#### Exercise brief:
Copy the data exactly from the line that contains "The starting design is" through the line that contains "Predicted starting complex, target", keeping both end lines and leaving out everything else.

---- Records for this task

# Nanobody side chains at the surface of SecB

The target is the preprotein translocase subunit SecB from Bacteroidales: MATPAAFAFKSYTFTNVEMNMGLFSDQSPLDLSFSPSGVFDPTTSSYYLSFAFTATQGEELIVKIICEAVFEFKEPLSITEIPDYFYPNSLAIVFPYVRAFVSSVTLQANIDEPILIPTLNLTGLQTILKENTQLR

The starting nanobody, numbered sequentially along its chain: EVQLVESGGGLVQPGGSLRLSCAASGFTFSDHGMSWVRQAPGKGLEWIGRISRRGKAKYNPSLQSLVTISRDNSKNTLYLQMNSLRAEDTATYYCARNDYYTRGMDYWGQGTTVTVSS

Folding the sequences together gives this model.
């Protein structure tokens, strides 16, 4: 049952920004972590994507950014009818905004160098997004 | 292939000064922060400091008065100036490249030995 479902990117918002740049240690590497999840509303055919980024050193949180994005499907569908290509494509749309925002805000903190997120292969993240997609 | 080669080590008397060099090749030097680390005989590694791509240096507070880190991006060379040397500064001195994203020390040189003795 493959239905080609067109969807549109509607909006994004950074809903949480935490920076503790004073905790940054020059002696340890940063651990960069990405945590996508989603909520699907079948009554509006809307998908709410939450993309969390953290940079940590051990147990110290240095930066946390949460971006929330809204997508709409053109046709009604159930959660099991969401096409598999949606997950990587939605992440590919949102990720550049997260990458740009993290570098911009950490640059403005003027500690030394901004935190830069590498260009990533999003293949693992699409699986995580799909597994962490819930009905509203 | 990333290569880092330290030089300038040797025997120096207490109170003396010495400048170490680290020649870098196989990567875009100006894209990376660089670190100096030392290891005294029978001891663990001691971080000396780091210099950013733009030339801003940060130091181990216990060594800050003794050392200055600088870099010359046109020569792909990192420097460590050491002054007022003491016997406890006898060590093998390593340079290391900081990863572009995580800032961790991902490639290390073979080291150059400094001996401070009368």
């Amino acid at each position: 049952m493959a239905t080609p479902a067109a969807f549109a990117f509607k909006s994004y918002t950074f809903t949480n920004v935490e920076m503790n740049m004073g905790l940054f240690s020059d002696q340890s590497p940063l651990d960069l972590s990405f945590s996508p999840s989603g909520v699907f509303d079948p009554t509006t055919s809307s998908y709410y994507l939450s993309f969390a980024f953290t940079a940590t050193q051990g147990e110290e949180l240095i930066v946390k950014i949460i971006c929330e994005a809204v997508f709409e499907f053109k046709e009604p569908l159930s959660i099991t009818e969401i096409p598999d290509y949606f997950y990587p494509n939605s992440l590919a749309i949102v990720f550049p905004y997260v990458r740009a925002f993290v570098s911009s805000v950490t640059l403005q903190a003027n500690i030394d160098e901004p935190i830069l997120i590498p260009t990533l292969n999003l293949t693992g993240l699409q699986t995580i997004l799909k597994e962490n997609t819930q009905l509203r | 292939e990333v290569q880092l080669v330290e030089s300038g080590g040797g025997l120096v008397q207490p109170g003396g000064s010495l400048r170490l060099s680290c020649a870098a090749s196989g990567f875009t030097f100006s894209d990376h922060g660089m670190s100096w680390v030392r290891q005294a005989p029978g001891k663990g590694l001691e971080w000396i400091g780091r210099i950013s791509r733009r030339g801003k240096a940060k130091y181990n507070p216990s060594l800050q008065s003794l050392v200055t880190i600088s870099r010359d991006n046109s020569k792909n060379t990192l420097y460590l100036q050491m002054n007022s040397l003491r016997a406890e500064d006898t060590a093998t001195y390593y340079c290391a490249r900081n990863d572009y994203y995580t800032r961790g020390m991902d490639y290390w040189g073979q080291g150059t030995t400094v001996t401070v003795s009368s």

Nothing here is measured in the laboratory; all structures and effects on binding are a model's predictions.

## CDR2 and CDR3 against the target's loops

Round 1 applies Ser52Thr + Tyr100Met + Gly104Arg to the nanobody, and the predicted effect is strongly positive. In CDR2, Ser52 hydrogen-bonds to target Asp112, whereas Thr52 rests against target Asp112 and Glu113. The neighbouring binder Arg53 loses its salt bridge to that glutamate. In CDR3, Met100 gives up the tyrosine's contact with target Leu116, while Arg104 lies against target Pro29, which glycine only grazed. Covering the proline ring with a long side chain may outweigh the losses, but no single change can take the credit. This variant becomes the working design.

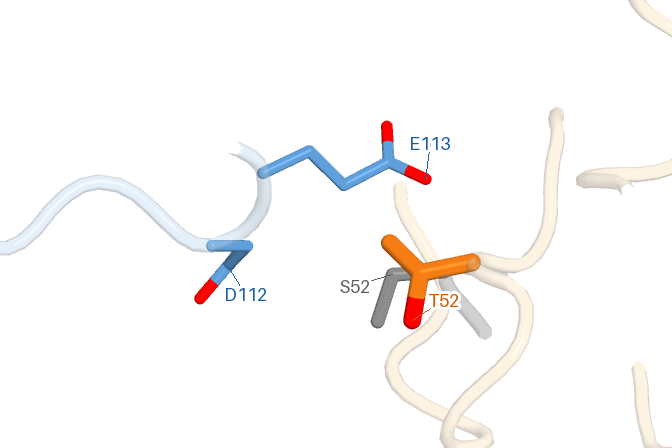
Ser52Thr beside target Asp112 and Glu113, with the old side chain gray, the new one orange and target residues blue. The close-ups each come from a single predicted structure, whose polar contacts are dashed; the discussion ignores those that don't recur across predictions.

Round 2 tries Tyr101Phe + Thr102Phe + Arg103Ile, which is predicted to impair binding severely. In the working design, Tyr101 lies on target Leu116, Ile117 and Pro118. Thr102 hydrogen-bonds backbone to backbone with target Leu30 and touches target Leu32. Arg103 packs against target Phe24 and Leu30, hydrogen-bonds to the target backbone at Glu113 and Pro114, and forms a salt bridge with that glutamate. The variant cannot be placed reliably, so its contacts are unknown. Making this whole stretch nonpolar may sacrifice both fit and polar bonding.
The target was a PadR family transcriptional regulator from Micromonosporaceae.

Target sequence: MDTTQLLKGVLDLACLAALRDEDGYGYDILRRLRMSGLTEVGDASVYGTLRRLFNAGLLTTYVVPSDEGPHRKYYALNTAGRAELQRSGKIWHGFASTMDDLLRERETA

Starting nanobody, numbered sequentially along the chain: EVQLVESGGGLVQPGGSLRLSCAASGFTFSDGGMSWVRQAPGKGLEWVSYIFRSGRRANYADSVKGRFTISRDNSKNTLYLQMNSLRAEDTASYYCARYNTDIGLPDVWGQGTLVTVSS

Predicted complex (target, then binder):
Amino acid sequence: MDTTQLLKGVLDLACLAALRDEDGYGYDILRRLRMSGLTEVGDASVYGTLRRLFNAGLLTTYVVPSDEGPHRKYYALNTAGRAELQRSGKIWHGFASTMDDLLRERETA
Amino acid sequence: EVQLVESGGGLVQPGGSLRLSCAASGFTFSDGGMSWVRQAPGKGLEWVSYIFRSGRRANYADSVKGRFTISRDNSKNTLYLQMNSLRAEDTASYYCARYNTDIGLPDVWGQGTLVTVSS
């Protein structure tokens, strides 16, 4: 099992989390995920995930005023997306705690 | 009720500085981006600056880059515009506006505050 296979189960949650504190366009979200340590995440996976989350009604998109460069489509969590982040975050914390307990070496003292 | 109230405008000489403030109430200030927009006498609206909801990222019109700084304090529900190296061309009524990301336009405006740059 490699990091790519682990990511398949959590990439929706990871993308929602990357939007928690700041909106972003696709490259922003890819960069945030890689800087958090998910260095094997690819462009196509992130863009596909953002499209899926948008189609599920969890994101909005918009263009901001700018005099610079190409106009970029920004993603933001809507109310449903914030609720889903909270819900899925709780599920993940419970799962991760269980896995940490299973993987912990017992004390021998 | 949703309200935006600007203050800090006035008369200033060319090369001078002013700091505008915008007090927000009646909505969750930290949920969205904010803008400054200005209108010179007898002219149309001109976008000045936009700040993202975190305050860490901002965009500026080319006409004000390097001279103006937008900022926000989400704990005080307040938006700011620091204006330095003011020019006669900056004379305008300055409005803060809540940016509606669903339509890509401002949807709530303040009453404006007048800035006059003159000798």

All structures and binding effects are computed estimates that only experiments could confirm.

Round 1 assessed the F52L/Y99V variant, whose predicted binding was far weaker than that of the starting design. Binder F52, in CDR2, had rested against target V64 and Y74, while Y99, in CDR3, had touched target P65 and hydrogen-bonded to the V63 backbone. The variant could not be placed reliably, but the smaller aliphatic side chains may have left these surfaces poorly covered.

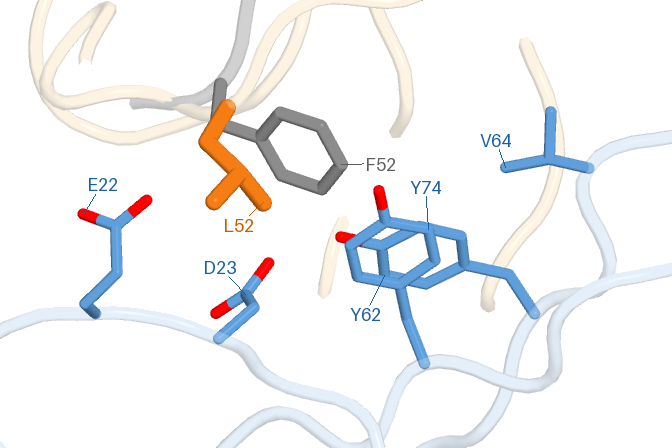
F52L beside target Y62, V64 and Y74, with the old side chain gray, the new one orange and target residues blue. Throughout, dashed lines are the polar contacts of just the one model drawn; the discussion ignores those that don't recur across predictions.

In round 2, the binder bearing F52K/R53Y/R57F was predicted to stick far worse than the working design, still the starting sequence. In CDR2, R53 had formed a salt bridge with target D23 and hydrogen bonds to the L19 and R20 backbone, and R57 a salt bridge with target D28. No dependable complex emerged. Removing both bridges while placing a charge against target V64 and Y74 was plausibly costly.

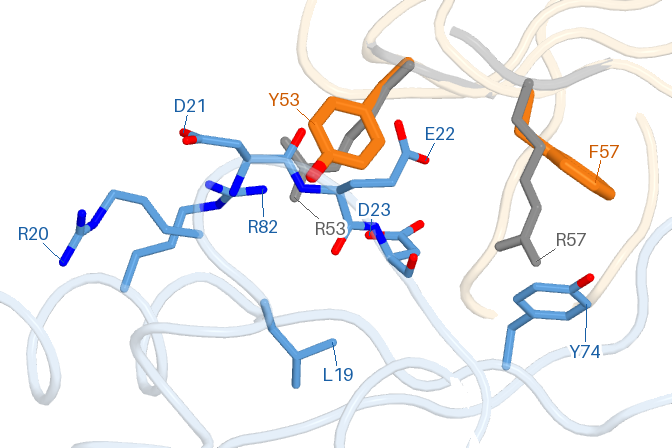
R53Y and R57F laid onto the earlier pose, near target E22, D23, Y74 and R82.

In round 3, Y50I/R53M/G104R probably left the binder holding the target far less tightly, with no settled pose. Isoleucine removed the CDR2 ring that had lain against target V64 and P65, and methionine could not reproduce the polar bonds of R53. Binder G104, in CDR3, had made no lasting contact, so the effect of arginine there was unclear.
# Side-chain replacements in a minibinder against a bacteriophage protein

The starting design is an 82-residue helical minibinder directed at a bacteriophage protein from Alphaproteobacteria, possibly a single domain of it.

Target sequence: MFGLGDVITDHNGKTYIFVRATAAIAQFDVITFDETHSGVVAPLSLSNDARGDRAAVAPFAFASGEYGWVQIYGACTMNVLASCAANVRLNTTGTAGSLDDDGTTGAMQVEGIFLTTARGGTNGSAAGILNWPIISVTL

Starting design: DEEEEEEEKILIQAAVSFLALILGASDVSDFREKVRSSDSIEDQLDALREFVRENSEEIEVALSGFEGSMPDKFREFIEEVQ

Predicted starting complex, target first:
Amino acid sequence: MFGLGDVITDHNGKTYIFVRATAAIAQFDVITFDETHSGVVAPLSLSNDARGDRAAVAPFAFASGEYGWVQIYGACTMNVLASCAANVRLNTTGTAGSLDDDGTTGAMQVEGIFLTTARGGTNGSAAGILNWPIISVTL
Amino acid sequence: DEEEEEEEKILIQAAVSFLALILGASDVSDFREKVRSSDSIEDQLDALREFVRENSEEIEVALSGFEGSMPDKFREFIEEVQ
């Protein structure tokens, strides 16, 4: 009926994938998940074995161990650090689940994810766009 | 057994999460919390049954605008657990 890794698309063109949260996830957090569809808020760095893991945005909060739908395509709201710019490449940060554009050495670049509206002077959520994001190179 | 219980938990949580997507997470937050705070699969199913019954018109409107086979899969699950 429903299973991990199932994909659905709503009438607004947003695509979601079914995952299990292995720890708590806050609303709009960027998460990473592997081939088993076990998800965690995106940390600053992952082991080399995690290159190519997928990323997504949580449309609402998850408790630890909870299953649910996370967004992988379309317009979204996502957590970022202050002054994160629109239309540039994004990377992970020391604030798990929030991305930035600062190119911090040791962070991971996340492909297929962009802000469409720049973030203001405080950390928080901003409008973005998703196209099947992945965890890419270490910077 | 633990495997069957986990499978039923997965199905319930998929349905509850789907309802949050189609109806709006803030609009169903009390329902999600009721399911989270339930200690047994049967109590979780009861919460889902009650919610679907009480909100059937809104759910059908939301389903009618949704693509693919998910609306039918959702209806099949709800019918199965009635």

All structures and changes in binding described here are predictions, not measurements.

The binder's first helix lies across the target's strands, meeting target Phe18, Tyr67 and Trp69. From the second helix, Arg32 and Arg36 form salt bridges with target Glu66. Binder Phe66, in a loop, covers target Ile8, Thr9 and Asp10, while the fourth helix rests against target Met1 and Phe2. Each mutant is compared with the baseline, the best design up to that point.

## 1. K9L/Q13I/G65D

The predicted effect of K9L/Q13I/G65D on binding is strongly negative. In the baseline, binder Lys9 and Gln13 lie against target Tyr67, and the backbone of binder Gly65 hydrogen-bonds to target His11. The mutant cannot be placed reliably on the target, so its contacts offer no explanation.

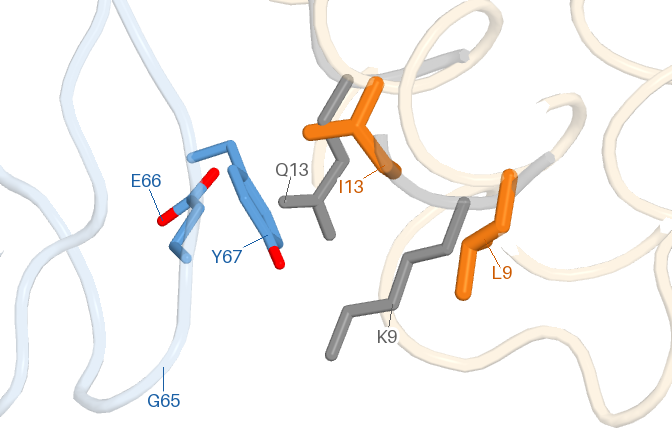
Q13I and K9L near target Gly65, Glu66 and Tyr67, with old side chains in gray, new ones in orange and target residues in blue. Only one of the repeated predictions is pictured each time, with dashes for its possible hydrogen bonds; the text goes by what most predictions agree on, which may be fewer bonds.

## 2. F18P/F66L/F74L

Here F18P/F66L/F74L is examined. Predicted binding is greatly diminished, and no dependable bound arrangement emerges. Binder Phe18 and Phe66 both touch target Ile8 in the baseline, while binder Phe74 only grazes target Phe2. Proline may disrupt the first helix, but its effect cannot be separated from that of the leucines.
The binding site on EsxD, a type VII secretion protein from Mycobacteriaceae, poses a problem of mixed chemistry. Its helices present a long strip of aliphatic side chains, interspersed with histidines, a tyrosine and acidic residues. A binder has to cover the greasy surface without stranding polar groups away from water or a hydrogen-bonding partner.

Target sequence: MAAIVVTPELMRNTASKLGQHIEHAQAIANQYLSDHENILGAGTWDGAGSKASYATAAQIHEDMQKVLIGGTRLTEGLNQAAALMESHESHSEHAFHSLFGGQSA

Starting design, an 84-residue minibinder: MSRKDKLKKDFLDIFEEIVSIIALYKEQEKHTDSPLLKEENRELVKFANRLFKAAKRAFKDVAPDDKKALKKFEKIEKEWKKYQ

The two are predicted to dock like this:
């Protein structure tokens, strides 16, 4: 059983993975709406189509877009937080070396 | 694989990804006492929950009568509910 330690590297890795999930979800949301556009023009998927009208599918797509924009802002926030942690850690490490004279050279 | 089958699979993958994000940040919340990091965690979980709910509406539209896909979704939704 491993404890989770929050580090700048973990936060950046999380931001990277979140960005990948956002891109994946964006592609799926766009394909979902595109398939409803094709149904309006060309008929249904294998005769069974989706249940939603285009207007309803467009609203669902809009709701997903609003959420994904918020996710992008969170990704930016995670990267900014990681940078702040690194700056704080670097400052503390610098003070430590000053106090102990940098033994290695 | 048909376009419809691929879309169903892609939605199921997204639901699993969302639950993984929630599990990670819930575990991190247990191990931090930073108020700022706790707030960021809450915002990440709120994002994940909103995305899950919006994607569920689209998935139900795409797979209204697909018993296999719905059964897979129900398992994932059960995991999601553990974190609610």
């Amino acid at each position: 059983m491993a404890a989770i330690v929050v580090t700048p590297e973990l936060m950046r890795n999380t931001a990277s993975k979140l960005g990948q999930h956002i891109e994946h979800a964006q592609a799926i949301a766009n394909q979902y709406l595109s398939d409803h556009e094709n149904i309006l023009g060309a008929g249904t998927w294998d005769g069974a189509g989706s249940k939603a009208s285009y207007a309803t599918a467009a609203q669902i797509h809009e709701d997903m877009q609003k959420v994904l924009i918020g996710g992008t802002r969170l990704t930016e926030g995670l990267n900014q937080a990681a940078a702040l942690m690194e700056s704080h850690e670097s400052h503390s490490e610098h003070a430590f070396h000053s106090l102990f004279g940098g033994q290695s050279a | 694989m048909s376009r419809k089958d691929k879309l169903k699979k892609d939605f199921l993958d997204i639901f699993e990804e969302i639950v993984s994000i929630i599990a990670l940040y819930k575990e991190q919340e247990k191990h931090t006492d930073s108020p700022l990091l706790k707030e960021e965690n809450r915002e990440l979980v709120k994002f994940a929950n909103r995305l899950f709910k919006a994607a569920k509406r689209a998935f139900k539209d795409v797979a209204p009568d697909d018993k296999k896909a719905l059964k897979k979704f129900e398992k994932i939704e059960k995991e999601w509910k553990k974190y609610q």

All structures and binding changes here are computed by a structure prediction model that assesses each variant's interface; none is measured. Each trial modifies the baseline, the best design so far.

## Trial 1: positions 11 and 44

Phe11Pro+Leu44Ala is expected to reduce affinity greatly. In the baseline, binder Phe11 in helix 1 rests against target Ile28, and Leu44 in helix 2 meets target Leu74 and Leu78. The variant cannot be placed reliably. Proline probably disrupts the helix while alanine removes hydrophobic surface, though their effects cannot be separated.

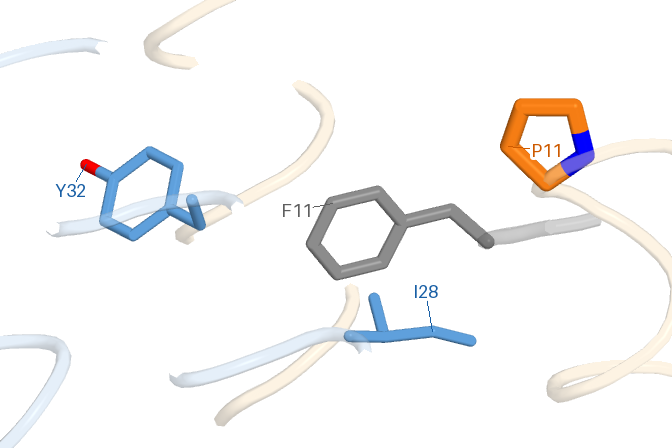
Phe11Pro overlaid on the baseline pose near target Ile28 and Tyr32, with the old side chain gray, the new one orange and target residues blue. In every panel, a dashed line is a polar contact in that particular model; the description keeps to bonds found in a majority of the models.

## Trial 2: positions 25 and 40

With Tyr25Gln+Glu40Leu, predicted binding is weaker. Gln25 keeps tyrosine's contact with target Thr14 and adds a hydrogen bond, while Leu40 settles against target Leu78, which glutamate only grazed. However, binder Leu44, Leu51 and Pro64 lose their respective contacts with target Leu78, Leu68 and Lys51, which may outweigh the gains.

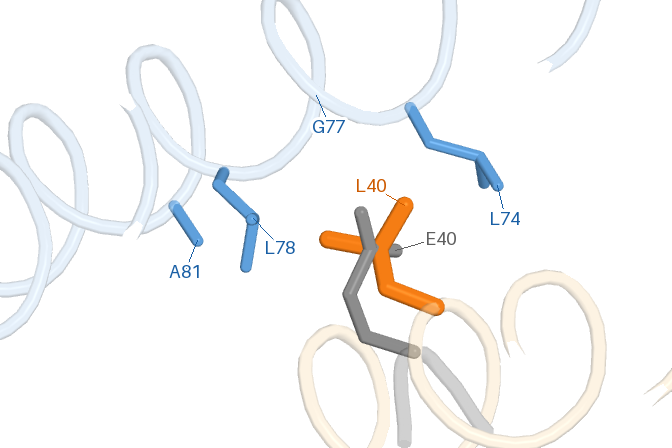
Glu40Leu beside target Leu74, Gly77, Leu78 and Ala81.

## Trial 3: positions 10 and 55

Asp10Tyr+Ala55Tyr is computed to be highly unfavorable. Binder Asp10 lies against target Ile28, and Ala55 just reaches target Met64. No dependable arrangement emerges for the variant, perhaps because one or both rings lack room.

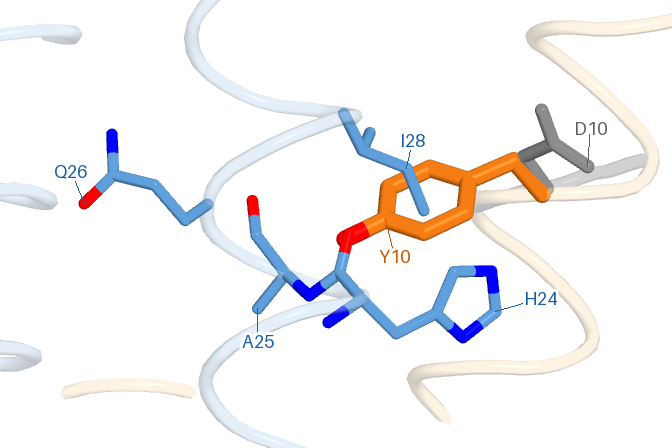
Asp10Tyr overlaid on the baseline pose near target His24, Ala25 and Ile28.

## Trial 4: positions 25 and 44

--------

#### Your solution:
The starting design is an 82-residue helical minibinder directed at a bacteriophage protein from Alphaproteobacteria, possibly a single domain of it.

Target sequence: MFGLGDVITDHNGKTYIFVRATAAIAQFDVITFDETHSGVVAPLSLSNDARGDRAAVAPFAFASGEYGWVQIYGACTMNVLASCAANVRLNTTGTAGSLDDDGTTGAMQVEGIFLTTARGGTNGSAAGILNWPIISVTL

Starting design: DEEEEEEEKILIQAAVSFLALILGASDVSDFREKVRSSDSIEDQLDALREFVRENSEEIEVALSGFEGSMPDKFREFIEEVQ

Predicted starting complex, target first:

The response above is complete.